I first came across the Julia programming language while in university, back in 2012. As a math and engineering major, I'd been exposed to MATLAB and R, specialized programming languages focused on engineering, statistics, visualization, etc. Julia had just been publicly released, and was not particularly easy to use. The central premise of being a high-level language with low-level performance, moreover, seemed too good to be true.

As I've been taking a Deep Learning course lately, and therefore quite a bit of Python, I decided to revisit Julia and see where it's at 5 years later.

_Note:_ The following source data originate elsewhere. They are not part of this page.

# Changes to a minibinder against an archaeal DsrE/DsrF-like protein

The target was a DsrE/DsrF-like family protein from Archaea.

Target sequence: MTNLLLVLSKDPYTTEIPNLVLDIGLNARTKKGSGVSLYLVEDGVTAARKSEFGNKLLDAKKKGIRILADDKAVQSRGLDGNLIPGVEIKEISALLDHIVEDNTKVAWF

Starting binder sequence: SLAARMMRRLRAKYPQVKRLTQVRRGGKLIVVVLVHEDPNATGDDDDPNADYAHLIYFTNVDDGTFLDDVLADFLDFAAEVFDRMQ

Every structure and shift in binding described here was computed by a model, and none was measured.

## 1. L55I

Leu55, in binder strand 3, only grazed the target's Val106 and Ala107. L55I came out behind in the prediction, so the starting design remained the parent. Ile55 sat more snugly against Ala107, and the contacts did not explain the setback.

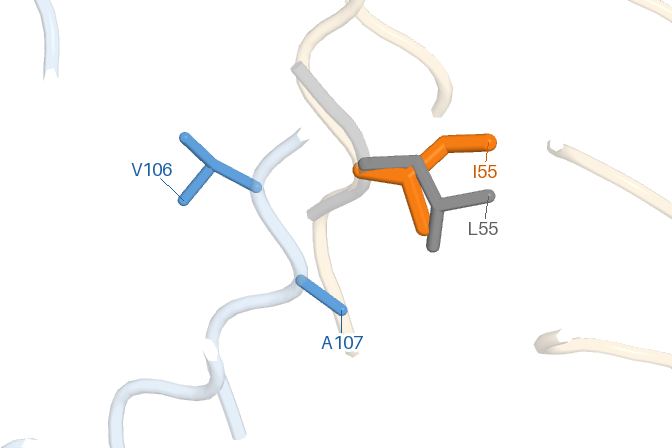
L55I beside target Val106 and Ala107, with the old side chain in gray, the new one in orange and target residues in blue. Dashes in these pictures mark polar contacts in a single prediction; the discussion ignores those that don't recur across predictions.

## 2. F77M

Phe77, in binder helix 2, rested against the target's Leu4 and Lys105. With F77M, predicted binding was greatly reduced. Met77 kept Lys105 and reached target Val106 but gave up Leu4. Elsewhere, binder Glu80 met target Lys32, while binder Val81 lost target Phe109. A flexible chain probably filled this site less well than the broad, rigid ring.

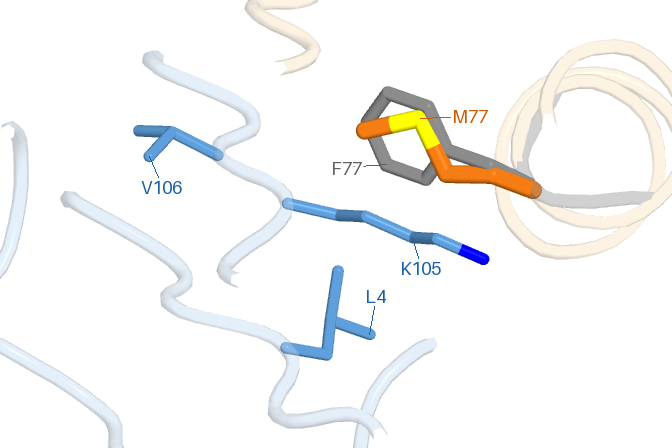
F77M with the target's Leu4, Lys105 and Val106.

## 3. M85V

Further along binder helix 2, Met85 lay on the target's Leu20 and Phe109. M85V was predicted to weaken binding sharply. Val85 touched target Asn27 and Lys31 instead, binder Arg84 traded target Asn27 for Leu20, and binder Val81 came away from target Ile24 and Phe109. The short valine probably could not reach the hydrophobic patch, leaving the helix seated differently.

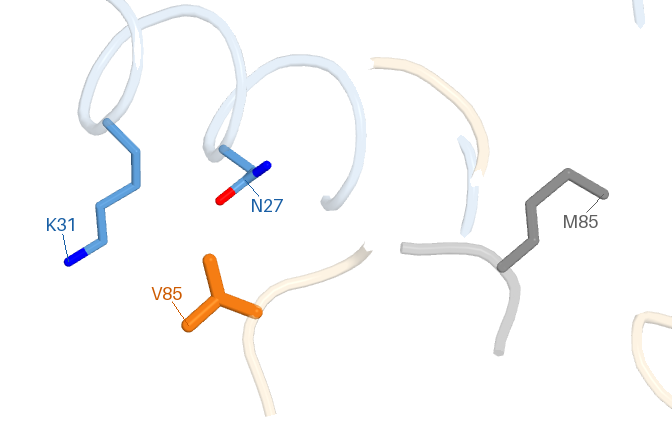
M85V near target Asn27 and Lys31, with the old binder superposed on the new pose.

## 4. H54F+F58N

Here are some impressions:

  • Pythonic syntax
    • Easy for anyone familiar with Python to pick up
  • Matrix (n-dimensional array) manipulation is, as in MATLAB, first-class
    • No import numpy as np; np.dot(...)
  • Performance, via LLVM's JIT compilation, is very good
    • Not having to explicitly vectorize code reduces mental burden on programmer
  • Below surface syntax, very Lispy
  • Making functionality extensible via multiple dispatch is A Good Idea
  • Good number of packages available

It's still early days–MATLAB was released in 1984, Python in 19911, R in 1993. As a late-comer, Julia has the opportunity to learn from these earlier languages and improve upon their syntax, performance, etc. However, it's an uphill battle to challenge the popularity of these entrenched "industry standards".

Julia provides real benefits over existing languages. It remains to be seen whether those benefits will be enough to gain it a foothold in the scientific computing field, but I'm excited about its future.